Cemas pasangan "bermain di belakang," menjadi penyebab mengapa banyak pasangan memata-matai akun pribadi pasangannya di jejaring sosial. Di pihak lain, Anda yang dimintai password oleh pasangan mungkin menghadapi dilema.
Jika Anda tidak memberikan password, pasangan mungkin akan berpikir Anda menyembunyikan sesuatu. Sedangkan di sisi lain, Anda mungkin mencoba terbuka dan jujur pada pasangan. Namun dengan memberikan password berarti Anda tidak memiliki kehidupan pribadi sama sekali.
April Masini, penulis buku Think & Date Like A Man mencoba memberikan solusi untuk Anda, berkaitan dengan dilema apakah harus memberikan password atau tidak pada pasangan, terlebih Anda yang baru menjalin hubungan.
Beberapa orang menganggap kesempatan membaca email atau isi akun jejaring sosial pasangannya sangatlah menggoda. April Masini menjelaskan ada 3 alasan mengapa orang memata-matai pasangannya melalui situs jejaring sosial.
Curiga
Baik pasangan yang baru atau sudah lama menjalin hubungan mungkin suatu hari pernah terbesit kecurigaan terhadap pasangannya. Keingintahuan apakah pasangannya setia dan benar-benar jujur dengan tidak "bermain di belakang" memotivasi Anda untuk memata-matai akun jejaring sosialnya yang kenyataannya memang memberikan banyak kesempatan untuk "bermain mata."
Ingin mengetahui lebih dalam dan lebih cepat
Terkadang orang memata-matai karena ingin mengetahui lebih dalam mengenai kehidupan pasangannya. Tidak ingin menunggu terlalu lama untuk sampai pada tahap perkenalan lebih dalam, tidak sabar untuk mengetahui seperti apa pasangannya, sehingga lebih memilih menggali informasi mengenai pasangannya dengan cara memata-matai dibandingkan saling mengenal seiring berjalannya waktu.
Penasaran
Rasa penasaran ini timbul berkaitan dengan seseorang yang sedang dekat dengan Anda atau pasangan Anda. Tentu hal ini wajar dan normal bukan? Oleh karena itu, ada beberapa pasangan yang dimotivasi atas rasa penasaran untuk memata-matai akun email dan jejaring sosialnya.

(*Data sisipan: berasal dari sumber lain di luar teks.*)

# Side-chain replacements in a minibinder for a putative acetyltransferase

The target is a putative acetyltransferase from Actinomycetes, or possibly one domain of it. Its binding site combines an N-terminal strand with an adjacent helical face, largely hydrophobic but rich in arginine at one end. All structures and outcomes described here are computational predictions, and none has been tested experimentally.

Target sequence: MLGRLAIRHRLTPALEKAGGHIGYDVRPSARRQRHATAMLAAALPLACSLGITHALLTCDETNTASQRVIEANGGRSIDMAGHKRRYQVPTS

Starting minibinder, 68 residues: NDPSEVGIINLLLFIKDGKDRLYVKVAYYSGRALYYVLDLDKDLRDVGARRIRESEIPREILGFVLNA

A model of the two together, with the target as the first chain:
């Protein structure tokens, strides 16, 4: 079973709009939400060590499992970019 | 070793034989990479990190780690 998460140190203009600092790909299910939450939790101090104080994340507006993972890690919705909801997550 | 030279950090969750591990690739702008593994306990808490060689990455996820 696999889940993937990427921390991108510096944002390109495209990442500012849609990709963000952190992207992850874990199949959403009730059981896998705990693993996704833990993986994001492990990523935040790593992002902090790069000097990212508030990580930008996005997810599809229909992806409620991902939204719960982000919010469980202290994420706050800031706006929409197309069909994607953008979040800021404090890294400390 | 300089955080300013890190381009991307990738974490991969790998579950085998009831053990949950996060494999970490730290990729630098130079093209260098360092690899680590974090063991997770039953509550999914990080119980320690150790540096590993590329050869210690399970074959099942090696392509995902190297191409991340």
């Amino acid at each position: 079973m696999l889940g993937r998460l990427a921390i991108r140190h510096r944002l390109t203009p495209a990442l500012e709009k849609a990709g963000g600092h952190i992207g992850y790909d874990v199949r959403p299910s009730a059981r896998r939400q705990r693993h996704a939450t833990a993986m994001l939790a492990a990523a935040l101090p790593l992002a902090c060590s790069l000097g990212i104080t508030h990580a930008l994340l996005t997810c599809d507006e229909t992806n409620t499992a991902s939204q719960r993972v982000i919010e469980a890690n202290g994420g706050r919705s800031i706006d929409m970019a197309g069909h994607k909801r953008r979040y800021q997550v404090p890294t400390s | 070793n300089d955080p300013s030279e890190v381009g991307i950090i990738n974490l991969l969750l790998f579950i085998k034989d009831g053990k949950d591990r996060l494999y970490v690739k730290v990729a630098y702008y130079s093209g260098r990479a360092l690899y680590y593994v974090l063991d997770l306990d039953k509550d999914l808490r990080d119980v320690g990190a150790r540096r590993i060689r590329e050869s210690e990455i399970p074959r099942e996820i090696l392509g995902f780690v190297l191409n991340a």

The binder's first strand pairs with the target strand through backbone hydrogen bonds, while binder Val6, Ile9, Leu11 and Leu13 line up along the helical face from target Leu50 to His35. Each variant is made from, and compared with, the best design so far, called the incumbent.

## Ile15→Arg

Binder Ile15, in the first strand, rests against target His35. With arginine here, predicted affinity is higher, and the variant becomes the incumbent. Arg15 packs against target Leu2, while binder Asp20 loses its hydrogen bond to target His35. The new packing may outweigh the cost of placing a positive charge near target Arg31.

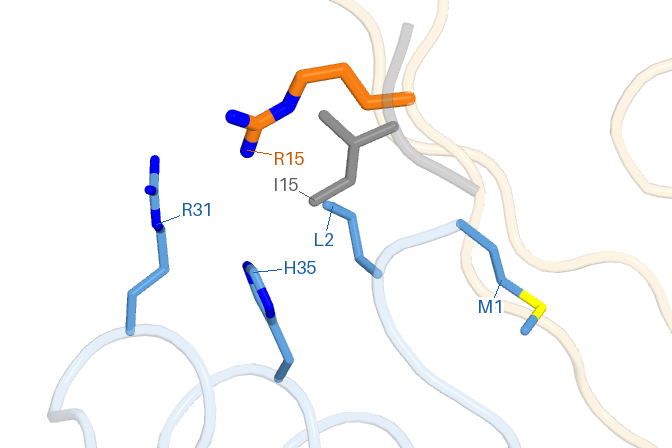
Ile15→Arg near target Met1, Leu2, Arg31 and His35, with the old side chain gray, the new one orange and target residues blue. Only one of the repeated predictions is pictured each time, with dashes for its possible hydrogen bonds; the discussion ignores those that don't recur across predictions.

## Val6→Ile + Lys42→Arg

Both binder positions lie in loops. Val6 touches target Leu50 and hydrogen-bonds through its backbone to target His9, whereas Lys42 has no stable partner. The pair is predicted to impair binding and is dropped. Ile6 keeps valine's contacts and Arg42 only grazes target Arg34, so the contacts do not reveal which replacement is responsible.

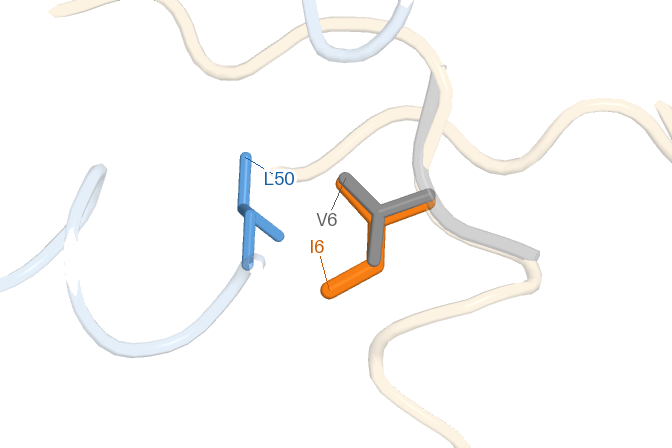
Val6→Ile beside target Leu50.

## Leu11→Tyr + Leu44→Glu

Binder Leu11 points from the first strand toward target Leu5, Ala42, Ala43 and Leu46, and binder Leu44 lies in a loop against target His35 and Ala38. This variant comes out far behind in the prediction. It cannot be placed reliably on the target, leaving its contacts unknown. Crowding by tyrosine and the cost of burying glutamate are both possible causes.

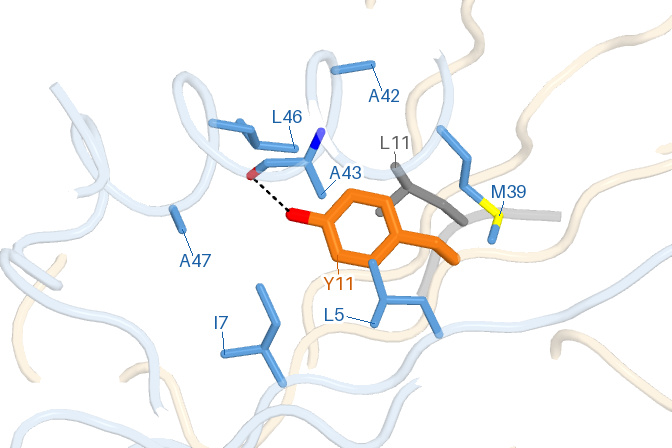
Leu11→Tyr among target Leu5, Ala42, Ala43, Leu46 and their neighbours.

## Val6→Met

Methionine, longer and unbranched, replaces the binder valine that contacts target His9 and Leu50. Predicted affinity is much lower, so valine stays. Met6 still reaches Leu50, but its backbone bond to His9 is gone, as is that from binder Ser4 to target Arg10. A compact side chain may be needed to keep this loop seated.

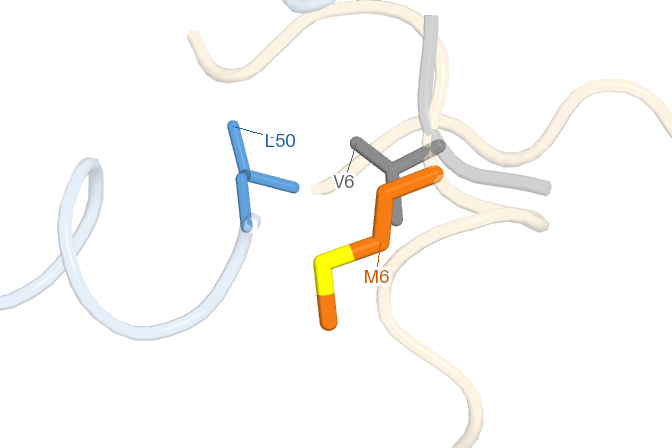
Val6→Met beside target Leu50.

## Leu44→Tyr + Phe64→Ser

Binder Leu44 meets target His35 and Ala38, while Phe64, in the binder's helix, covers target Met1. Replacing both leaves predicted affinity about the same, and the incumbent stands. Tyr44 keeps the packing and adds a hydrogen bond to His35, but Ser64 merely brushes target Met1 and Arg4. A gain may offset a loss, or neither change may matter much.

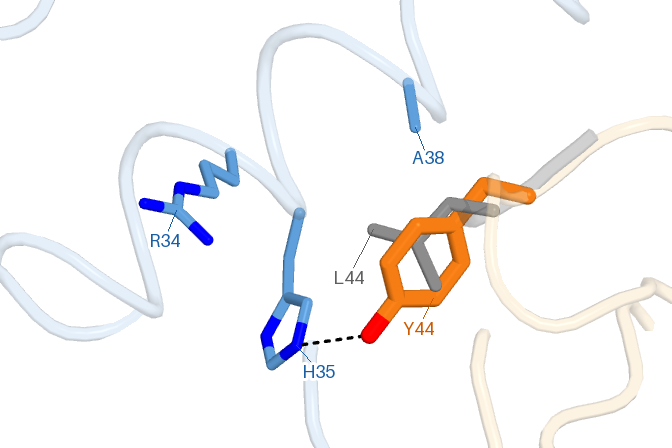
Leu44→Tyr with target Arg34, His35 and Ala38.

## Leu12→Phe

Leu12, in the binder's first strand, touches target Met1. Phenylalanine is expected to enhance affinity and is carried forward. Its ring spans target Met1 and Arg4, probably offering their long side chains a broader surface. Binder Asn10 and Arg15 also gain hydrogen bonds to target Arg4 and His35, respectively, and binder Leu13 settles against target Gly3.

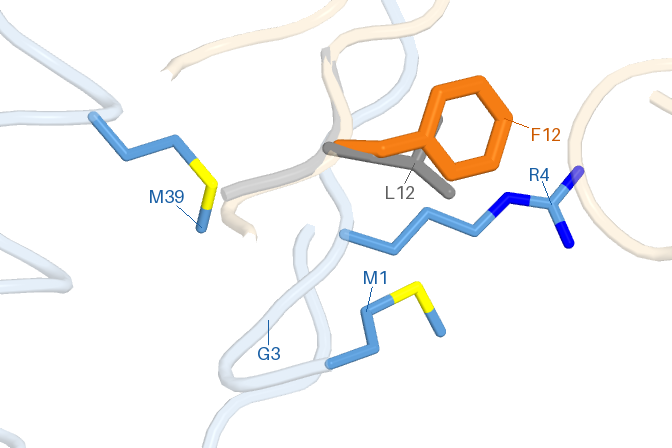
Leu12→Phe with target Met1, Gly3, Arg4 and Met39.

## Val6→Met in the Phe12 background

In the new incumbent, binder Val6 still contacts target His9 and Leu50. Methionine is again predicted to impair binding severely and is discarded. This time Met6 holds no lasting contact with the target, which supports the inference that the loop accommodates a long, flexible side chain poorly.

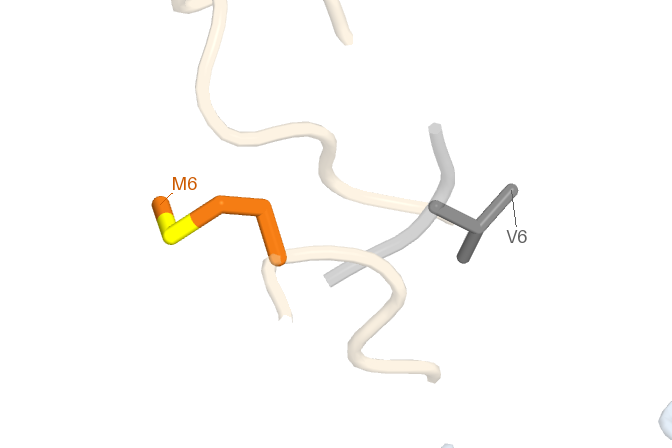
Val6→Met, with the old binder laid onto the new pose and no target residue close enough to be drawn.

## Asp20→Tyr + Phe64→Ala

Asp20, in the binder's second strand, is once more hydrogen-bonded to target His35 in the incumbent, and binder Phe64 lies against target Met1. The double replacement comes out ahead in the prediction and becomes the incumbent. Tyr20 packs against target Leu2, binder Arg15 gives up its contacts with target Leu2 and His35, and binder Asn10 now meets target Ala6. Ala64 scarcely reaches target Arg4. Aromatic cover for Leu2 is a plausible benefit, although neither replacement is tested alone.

Berbohong dan menyembunyikan sesuatu pada pasangan memang menyakiti perasaan pasangan. Namun bukan berarti Anda harus berbagi semuanya, termasuk password. Pikirkan kemungkinan terburuk ketika pasangan sudah memiliki password Anda namun hubungan berakhir secara tidak baik sehingga meninggalkan dendam. Mantan pasangan bisa saja "mengobrak-abrik" akun pribadi dan menyebarkan sesuatu sehingga nama Anda menjadi buruk.
Kenalilah pasangan Anda lebih jauh, apakah ia bisa dipercaya memegang password dan menggunakannya dengan bijak. Kalaupun Anda akhirnya setuju memberikan password, akan lebih bijak jika saling memberikan password akun pribadi. Keadaan ini tidak merugikan hubungan cinta Anda jika terdapat rasa saling percaya. Semoga tips hubungan cinta ini bisa menjadi solusi bagi Anda dan pasangan.